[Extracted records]
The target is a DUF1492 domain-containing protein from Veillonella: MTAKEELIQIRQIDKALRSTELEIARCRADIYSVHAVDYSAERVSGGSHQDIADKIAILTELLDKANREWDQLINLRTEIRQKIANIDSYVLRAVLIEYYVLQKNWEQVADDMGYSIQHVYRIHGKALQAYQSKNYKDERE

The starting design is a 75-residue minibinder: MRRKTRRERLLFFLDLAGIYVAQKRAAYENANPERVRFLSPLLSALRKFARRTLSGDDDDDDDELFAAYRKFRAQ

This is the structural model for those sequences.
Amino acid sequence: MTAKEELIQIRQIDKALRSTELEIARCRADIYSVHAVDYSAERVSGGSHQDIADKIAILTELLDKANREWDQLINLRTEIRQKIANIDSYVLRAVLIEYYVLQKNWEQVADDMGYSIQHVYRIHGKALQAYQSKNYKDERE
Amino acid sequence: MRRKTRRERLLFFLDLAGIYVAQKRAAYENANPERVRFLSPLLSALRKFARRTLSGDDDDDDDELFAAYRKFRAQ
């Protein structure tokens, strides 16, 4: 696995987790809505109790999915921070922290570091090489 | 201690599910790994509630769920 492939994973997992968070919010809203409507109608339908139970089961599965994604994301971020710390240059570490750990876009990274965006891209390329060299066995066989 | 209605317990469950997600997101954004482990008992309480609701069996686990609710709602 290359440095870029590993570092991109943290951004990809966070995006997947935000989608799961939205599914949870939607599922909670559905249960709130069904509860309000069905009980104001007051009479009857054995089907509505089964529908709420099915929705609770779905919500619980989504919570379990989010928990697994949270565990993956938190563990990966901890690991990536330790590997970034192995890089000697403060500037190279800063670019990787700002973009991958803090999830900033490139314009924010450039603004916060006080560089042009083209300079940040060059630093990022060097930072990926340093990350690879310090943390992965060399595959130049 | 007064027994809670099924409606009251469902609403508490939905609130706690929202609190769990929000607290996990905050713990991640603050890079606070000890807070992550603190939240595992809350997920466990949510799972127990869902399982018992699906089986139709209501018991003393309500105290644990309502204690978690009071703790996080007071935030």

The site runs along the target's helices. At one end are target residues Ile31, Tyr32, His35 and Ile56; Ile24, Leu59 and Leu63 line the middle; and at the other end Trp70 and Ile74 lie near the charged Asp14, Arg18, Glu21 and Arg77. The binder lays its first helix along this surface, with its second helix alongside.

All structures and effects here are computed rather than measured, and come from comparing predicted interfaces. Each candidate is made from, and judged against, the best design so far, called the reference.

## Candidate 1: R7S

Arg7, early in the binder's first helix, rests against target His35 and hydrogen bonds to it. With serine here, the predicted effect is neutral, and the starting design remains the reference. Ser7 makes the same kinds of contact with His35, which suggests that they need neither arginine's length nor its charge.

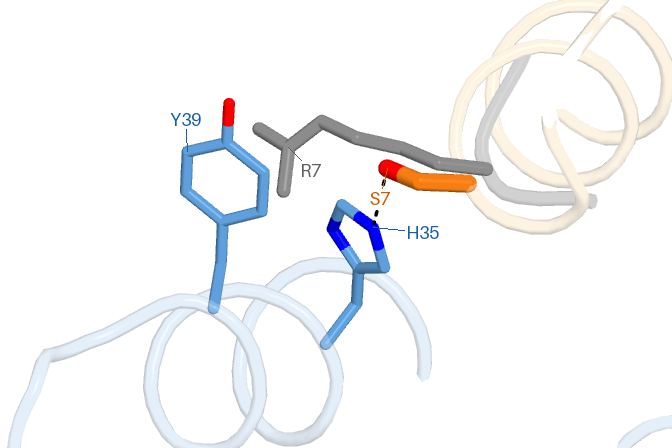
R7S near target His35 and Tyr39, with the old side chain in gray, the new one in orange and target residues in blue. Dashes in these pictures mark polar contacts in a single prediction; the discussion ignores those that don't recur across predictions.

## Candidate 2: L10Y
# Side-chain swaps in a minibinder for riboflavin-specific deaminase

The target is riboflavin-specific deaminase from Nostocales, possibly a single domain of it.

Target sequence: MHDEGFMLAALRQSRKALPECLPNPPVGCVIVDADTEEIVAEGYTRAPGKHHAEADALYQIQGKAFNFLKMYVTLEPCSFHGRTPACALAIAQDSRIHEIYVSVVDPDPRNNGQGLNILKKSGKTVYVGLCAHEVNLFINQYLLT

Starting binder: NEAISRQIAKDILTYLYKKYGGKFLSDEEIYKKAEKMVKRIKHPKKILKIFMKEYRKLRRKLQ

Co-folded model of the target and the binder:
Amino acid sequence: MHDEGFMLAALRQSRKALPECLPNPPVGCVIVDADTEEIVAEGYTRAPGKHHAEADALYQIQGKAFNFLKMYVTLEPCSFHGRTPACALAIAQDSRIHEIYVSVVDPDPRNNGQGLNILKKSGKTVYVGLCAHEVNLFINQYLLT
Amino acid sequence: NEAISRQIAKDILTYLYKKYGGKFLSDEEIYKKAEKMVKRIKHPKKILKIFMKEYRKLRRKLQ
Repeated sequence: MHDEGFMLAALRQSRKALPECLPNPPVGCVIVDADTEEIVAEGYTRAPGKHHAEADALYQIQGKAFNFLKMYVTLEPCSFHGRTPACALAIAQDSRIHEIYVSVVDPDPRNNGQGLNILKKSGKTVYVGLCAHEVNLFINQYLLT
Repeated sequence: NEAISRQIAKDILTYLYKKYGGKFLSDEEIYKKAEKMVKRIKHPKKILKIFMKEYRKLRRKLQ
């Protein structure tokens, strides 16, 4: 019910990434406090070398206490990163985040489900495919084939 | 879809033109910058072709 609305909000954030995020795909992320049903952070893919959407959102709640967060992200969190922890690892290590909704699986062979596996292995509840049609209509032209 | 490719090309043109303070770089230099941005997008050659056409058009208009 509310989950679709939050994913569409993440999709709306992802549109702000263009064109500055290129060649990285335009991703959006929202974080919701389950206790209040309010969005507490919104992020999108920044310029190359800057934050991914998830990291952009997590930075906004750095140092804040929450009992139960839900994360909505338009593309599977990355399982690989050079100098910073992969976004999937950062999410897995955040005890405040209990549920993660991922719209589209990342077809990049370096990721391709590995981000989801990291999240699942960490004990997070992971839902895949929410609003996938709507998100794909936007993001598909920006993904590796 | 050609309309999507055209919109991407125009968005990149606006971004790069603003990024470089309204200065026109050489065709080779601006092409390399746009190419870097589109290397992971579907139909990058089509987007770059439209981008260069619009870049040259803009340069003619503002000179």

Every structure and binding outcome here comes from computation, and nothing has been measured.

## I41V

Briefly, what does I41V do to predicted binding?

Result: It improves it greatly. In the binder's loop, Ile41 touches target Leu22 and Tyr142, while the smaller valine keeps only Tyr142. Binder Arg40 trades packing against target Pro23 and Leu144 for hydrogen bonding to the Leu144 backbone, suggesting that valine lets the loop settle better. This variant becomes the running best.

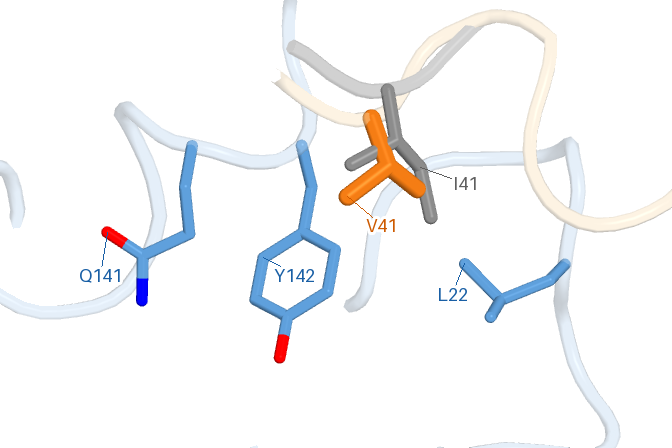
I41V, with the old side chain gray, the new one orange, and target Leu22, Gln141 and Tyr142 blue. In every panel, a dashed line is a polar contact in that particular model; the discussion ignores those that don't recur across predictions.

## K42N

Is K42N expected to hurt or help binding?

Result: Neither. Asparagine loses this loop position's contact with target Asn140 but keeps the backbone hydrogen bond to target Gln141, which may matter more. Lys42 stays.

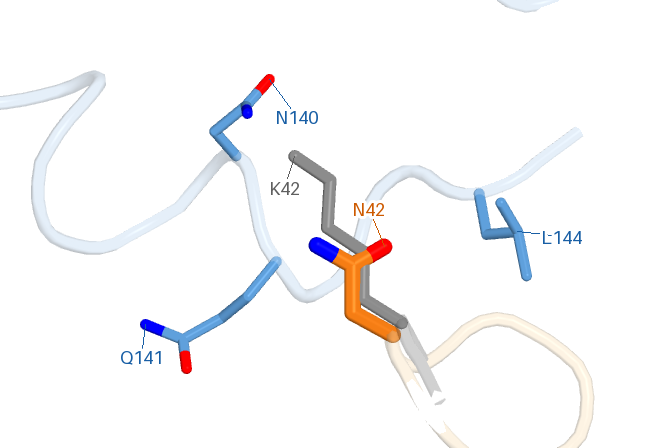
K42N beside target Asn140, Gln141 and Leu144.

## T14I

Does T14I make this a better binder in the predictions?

- **TASK TO COMPLETE**
For each line in the records that holds "minibinder", show that line as it stands.

- **TASK RESULT**
The starting design is a 75-residue minibinder: MRRKTRRERLLFFLDLAGIYVAQKRAAYENANPERVRFLSPLLSALRKFARRTLSGDDDDDDDELFAAYRKFRAQ
# Side-chain swaps in a minibinder for riboflavin-specific deaminase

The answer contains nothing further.